### Source material
Start of Block

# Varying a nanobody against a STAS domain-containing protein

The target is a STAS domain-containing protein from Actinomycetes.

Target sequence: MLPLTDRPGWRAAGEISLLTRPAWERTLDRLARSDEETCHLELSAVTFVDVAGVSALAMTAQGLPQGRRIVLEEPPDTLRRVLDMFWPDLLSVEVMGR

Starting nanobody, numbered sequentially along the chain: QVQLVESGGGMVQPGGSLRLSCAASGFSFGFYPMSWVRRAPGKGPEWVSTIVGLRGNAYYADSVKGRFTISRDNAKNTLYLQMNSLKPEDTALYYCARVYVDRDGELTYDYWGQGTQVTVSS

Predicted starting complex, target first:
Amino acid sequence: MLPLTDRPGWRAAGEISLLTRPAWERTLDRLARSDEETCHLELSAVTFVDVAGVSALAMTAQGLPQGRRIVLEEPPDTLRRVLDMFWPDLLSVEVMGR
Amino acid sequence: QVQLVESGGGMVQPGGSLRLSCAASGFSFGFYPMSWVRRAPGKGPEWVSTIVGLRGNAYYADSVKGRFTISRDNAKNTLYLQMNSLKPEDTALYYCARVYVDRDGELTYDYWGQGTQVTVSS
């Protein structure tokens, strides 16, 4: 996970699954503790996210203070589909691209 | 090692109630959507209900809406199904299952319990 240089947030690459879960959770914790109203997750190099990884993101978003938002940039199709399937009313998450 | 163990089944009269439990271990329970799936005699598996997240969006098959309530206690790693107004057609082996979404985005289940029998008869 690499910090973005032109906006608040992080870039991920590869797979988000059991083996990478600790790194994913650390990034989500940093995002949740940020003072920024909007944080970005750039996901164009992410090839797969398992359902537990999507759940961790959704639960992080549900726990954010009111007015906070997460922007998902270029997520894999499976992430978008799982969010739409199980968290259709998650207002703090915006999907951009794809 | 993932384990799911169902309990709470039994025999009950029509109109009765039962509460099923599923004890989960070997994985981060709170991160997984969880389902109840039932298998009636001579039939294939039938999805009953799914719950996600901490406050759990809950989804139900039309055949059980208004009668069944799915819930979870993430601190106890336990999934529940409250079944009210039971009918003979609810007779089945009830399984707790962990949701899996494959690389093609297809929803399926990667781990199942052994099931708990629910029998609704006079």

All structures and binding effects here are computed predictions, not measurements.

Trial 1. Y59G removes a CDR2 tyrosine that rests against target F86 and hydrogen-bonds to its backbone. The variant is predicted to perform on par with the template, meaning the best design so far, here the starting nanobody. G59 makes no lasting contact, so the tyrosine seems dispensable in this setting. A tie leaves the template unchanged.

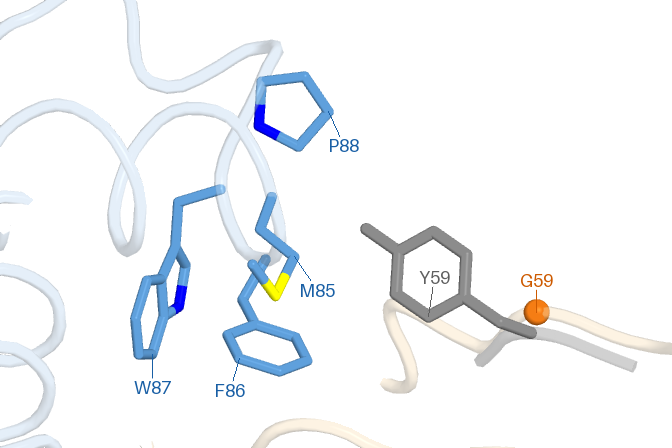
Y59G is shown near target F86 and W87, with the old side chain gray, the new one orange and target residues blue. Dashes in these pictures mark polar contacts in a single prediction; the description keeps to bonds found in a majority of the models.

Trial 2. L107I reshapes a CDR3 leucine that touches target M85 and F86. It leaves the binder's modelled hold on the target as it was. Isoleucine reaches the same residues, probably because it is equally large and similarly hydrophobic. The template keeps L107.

End of Block

### Work instruction
A word-for-word copy of the records is needed, with no pictures carried over.

### Problem solution
# Varying a nanobody against a STAS domain-containing protein

The target is a STAS domain-containing protein from Actinomycetes.

Target sequence: MLPLTDRPGWRAAGEISLLTRPAWERTLDRLARSDEETCHLELSAVTFVDVAGVSALAMTAQGLPQGRRIVLEEPPDTLRRVLDMFWPDLLSVEVMGR

Starting nanobody, numbered sequentially along the chain: QVQLVESGGGMVQPGGSLRLSCAASGFSFGFYPMSWVRRAPGKGPEWVSTIVGLRGNAYYADSVKGRFTISRDNAKNTLYLQMNSLKPEDTALYYCARVYVDRDGELTYDYWGQGTQVTVSS

Predicted starting complex, target first:
Amino acid sequence: MLPLTDRPGWRAAGEISLLTRPAWERTLDRLARSDEETCHLELSAVTFVDVAGVSALAMTAQGLPQGRRIVLEEPPDTLRRVLDMFWPDLLSVEVMGR
Amino acid sequence: QVQLVESGGGMVQPGGSLRLSCAASGFSFGFYPMSWVRRAPGKGPEWVSTIVGLRGNAYYADSVKGRFTISRDNAKNTLYLQMNSLKPEDTALYYCARVYVDRDGELTYDYWGQGTQVTVSS
């Protein structure tokens, strides 16, 4: 996970699954503790996210203070589909691209 | 090692109630959507209900809406199904299952319990 240089947030690459879960959770914790109203997750190099990884993101978003938002940039199709399937009313998450 | 163990089944009269439990271990329970799936005699598996997240969006098959309530206690790693107004057609082996979404985005289940029998008869 690499910090973005032109906006608040992080870039991920590869797979988000059991083996990478600790790194994913650390990034989500940093995002949740940020003072920024909007944080970005750039996901164009992410090839797969398992359902537990999507759940961790959704639960992080549900726990954010009111007015906070997460922007998902270029997520894999499976992430978008799982969010739409199980968290259709998650207002703090915006999907951009794809 | 993932384990799911169902309990709470039994025999009950029509109109009765039962509460099923599923004890989960070997994985981060709170991160997984969880389902109840039932298998009636001579039939294939039938999805009953799914719950996600901490406050759990809950989804139900039309055949059980208004009668069944799915819930979870993430601190106890336990999934529940409250079944009210039971009918003979609810007779089945009830399984707790962990949701899996494959690389093609297809929803399926990667781990199942052994099931708990629910029998609704006079």

All structures and binding effects here are computed predictions, not measurements.

Trial 1. Y59G removes a CDR2 tyrosine that rests against target F86 and hydrogen-bonds to its backbone. The variant is predicted to perform on par with the template, meaning the best design so far, here the starting nanobody. G59 makes no lasting contact, so the tyrosine seems dispensable in this setting. A tie leaves the template unchanged.

Y59G is shown near target F86 and W87, with the old side chain gray, the new one orange and target residues blue. Dashes in these pictures mark polar contacts in a single prediction; the description keeps to bonds found in a majority of the models.

Trial 2. L107I reshapes a CDR3 leucine that touches target M85 and F86. It leaves the binder's modelled hold on the target as it was. Isoleucine reaches the same residues, probably because it is equally large and similarly hydrophobic. The template keeps L107.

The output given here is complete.